> ASSIGNMENT
Go through the records and extract every line with the word "Amino".

[Data extracted from a collection]
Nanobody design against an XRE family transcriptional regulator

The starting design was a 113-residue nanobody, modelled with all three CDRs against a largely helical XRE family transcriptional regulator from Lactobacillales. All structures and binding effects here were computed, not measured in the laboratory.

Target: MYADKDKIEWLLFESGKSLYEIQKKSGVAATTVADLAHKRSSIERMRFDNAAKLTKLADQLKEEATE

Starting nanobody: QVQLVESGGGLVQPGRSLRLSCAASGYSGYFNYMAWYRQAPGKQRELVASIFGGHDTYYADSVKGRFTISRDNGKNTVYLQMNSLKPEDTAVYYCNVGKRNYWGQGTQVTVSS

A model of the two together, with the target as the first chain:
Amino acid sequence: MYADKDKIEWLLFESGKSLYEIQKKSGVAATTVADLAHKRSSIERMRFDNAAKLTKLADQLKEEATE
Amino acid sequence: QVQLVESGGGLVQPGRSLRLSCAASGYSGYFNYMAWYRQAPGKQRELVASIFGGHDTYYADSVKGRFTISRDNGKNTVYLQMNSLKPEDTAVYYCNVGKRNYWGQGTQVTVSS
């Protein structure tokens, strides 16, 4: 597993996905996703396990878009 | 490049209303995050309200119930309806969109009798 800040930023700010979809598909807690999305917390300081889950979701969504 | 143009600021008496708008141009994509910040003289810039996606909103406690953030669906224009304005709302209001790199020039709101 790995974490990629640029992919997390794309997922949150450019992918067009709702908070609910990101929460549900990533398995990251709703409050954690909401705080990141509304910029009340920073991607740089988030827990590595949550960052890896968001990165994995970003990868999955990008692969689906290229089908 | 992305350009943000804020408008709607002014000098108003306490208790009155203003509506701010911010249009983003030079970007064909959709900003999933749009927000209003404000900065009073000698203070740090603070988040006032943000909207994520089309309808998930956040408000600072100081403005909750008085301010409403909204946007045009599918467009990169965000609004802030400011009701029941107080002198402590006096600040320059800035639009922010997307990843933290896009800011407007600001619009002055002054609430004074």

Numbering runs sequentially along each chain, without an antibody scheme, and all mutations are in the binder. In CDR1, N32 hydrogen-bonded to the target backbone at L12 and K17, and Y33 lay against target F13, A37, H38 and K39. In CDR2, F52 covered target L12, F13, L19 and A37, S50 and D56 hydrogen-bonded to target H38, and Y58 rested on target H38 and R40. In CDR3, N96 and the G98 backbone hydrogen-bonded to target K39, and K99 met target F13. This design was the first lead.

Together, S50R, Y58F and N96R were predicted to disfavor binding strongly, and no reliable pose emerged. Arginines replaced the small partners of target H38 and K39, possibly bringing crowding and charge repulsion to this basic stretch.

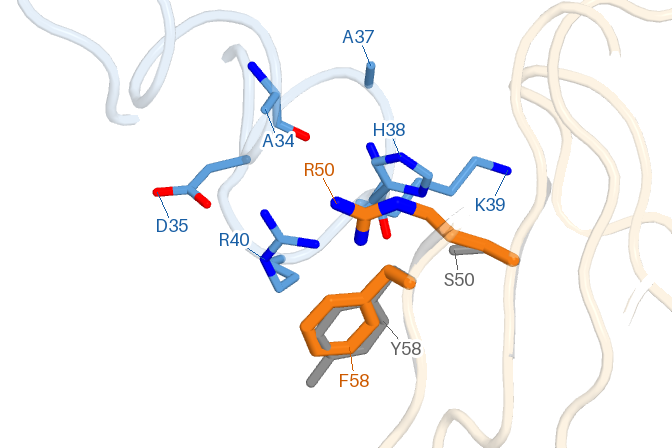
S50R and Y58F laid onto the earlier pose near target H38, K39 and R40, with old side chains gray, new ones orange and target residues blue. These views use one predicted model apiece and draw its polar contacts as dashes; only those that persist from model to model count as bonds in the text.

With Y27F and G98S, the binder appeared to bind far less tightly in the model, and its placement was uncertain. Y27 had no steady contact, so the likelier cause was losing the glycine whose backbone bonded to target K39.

> RESPONSE TO THE EXERCISE
Amino acid sequence: MYADKDKIEWLLFESGKSLYEIQKKSGVAATTVADLAHKRSSIERMRFDNAAKLTKLADQLKEEATE
Amino acid sequence: QVQLVESGGGLVQPGRSLRLSCAASGYSGYFNYMAWYRQAPGKQRELVASIFGGHDTYYADSVKGRFTISRDNGKNTVYLQMNSLKPEDTAVYYCNVGKRNYWGQGTQVTVSS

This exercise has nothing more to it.